(DATA IN THIS EXERCISE begins)
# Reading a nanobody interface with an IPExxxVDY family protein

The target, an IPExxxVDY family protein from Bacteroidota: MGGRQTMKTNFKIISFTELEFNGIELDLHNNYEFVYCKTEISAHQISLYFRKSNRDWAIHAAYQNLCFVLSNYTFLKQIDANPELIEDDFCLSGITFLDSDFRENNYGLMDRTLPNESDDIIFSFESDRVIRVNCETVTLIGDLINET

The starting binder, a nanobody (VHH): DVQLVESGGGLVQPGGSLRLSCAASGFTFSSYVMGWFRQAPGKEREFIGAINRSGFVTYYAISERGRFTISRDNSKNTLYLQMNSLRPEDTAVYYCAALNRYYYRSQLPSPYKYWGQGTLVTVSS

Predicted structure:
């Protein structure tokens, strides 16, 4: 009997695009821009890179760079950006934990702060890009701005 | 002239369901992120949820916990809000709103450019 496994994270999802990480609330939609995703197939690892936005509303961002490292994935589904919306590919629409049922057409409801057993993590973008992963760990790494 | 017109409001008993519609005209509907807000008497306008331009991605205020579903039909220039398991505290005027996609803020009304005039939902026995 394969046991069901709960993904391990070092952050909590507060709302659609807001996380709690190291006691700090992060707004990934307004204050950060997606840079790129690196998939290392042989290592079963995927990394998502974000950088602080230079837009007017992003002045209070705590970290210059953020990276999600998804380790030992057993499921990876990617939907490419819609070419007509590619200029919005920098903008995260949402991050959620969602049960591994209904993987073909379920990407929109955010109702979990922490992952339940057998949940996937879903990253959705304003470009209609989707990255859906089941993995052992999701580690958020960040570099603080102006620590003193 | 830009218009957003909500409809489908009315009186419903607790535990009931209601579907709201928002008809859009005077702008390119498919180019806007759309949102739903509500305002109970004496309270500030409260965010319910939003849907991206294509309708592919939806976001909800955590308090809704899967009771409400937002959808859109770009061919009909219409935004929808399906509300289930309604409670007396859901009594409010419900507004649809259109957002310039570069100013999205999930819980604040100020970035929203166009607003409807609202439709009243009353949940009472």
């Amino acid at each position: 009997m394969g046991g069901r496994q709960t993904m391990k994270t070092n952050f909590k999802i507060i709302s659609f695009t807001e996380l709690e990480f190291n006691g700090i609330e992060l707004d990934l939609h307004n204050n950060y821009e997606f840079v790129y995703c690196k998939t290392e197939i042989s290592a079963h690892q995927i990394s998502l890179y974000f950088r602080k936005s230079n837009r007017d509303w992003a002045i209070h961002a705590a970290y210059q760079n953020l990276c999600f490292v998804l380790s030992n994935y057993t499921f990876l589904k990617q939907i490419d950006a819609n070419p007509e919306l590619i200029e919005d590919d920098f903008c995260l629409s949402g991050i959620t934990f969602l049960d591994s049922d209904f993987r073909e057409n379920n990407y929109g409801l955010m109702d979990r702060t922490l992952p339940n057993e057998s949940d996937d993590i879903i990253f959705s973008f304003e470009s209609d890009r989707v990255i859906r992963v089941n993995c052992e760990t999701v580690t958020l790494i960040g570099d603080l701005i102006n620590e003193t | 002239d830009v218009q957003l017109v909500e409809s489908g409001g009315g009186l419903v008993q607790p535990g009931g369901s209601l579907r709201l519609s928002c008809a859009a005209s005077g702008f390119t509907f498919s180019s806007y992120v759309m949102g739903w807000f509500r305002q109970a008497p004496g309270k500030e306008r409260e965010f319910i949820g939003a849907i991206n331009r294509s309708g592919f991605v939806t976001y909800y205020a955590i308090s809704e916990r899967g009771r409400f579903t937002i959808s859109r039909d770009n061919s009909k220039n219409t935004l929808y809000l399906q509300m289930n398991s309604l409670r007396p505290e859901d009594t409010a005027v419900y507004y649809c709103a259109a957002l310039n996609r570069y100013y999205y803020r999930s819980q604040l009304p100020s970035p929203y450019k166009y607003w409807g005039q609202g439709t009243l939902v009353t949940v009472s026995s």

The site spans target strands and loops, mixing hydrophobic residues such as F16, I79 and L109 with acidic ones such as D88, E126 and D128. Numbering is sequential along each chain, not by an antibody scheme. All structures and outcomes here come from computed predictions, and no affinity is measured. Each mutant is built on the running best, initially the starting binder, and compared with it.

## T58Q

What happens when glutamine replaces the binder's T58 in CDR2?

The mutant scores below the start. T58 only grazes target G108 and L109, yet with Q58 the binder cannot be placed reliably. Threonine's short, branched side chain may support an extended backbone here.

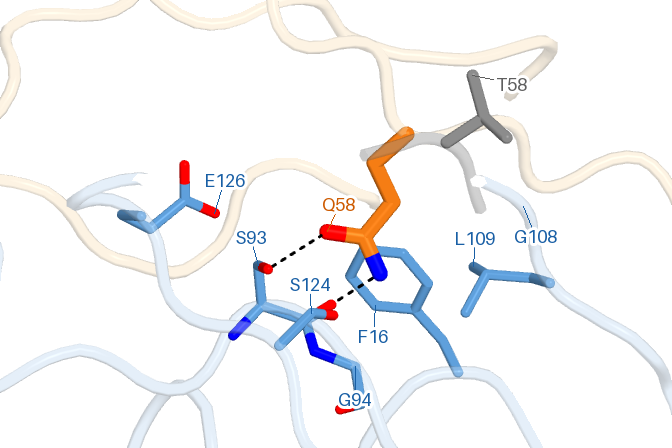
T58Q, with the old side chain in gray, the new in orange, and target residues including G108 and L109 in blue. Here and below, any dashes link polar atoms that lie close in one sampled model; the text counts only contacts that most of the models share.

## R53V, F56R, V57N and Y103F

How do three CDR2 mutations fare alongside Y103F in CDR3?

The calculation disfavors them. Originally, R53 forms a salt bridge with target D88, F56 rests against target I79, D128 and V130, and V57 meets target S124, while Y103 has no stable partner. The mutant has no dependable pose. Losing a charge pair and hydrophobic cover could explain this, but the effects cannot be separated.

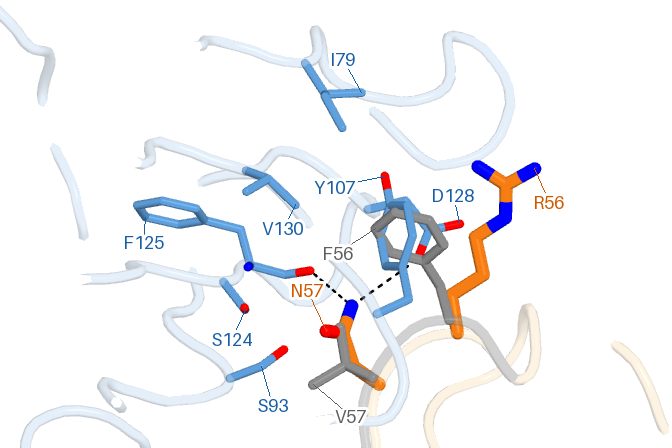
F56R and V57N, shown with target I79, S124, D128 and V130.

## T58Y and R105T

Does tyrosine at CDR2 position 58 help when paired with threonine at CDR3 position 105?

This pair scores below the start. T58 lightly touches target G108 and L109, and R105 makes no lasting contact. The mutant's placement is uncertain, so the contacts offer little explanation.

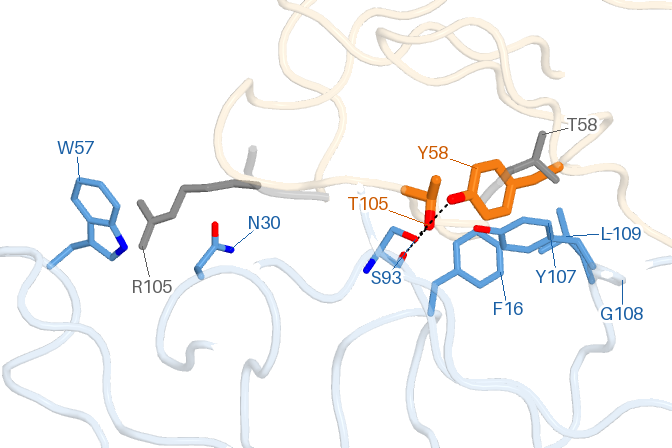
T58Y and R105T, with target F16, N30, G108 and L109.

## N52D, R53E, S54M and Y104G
(DATA IN THIS EXERCISE ends)
**WORK REQUIRED**
Exclude the images and copy every record above exactly.

**ANSWER SECTION**
# Reading a nanobody interface with an IPExxxVDY family protein

The target, an IPExxxVDY family protein from Bacteroidota: MGGRQTMKTNFKIISFTELEFNGIELDLHNNYEFVYCKTEISAHQISLYFRKSNRDWAIHAAYQNLCFVLSNYTFLKQIDANPELIEDDFCLSGITFLDSDFRENNYGLMDRTLPNESDDIIFSFESDRVIRVNCETVTLIGDLINET

The starting binder, a nanobody (VHH): DVQLVESGGGLVQPGGSLRLSCAASGFTFSSYVMGWFRQAPGKEREFIGAINRSGFVTYYAISERGRFTISRDNSKNTLYLQMNSLRPEDTAVYYCAALNRYYYRSQLPSPYKYWGQGTLVTVSS

Predicted structure:
């Protein structure tokens, strides 16, 4: 009997695009821009890179760079950006934990702060890009701005 | 002239369901992120949820916990809000709103450019 496994994270999802990480609330939609995703197939690892936005509303961002490292994935589904919306590919629409049922057409409801057993993590973008992963760990790494 | 017109409001008993519609005209509907807000008497306008331009991605205020579903039909220039398991505290005027996609803020009304005039939902026995 394969046991069901709960993904391990070092952050909590507060709302659609807001996380709690190291006691700090992060707004990934307004204050950060997606840079790129690196998939290392042989290592079963995927990394998502974000950088602080230079837009007017992003002045209070705590970290210059953020990276999600998804380790030992057993499921990876990617939907490419819609070419007509590619200029919005920098903008995260949402991050959620969602049960591994209904993987073909379920990407929109955010109702979990922490992952339940057998949940996937879903990253959705304003470009209609989707990255859906089941993995052992999701580690958020960040570099603080102006620590003193 | 830009218009957003909500409809489908009315009186419903607790535990009931209601579907709201928002008809859009005077702008390119498919180019806007759309949102739903509500305002109970004496309270500030409260965010319910939003849907991206294509309708592919939806976001909800955590308090809704899967009771409400937002959808859109770009061919009909219409935004929808399906509300289930309604409670007396859901009594409010419900507004649809259109957002310039570069100013999205999930819980604040100020970035929203166009607003409807609202439709009243009353949940009472």
């Amino acid at each position: 009997m394969g046991g069901r496994q709960t993904m391990k994270t070092n952050f909590k999802i507060i709302s659609f695009t807001e996380l709690e990480f190291n006691g700090i609330e992060l707004d990934l939609h307004n204050n950060y821009e997606f840079v790129y995703c690196k998939t290392e197939i042989s290592a079963h690892q995927i990394s998502l890179y974000f950088r602080k936005s230079n837009r007017d509303w992003a002045i209070h961002a705590a970290y210059q760079n953020l990276c999600f490292v998804l380790s030992n994935y057993t499921f990876l589904k990617q939907i490419d950006a819609n070419p007509e919306l590619i200029e919005d590919d920098f903008c995260l629409s949402g991050i959620t934990f969602l049960d591994s049922d209904f993987r073909e057409n379920n990407y929109g409801l955010m109702d979990r702060t922490l992952p339940n057993e057998s949940d996937d993590i879903i990253f959705s973008f304003e470009s209609d890009r989707v990255i859906r992963v089941n993995c052992e760990t999701v580690t958020l790494i960040g570099d603080l701005i102006n620590e003193t | 002239d830009v218009q957003l017109v909500e409809s489908g409001g009315g009186l419903v008993q607790p535990g009931g369901s209601l579907r709201l519609s928002c008809a859009a005209s005077g702008f390119t509907f498919s180019s806007y992120v759309m949102g739903w807000f509500r305002q109970a008497p004496g309270k500030e306008r409260e965010f319910i949820g939003a849907i991206n331009r294509s309708g592919f991605v939806t976001y909800y205020a955590i308090s809704e916990r899967g009771r409400f579903t937002i959808s859109r039909d770009n061919s009909k220039n219409t935004l929808y809000l399906q509300m289930n398991s309604l409670r007396p505290e859901d009594t409010a005027v419900y507004y649809c709103a259109a957002l310039n996609r570069y100013y999205y803020r999930s819980q604040l009304p100020s970035p929203y450019k166009y607003w409807g005039q609202g439709t009243l939902v009353t949940v009472s026995s």

The site spans target strands and loops, mixing hydrophobic residues such as F16, I79 and L109 with acidic ones such as D88, E126 and D128. Numbering is sequential along each chain, not by an antibody scheme. All structures and outcomes here come from computed predictions, and no affinity is measured. Each mutant is built on the running best, initially the starting binder, and compared with it.

## T58Q

What happens when glutamine replaces the binder's T58 in CDR2?

The mutant scores below the start. T58 only grazes target G108 and L109, yet with Q58 the binder cannot be placed reliably. Threonine's short, branched side chain may support an extended backbone here.

T58Q, with the old side chain in gray, the new in orange, and target residues including G108 and L109 in blue. Here and below, any dashes link polar atoms that lie close in one sampled model; the text counts only contacts that most of the models share.

## R53V, F56R, V57N and Y103F

How do three CDR2 mutations fare alongside Y103F in CDR3?

The calculation disfavors them. Originally, R53 forms a salt bridge with target D88, F56 rests against target I79, D128 and V130, and V57 meets target S124, while Y103 has no stable partner. The mutant has no dependable pose. Losing a charge pair and hydrophobic cover could explain this, but the effects cannot be separated.

F56R and V57N, shown with target I79, S124, D128 and V130.

## T58Y and R105T

Does tyrosine at CDR2 position 58 help when paired with threonine at CDR3 position 105?

This pair scores below the start. T58 lightly touches target G108 and L109, and R105 makes no lasting contact. The mutant's placement is uncertain, so the contacts offer little explanation.

T58Y and R105T, with target F16, N30, G108 and L109.

## N52D, R53E, S54M and Y104G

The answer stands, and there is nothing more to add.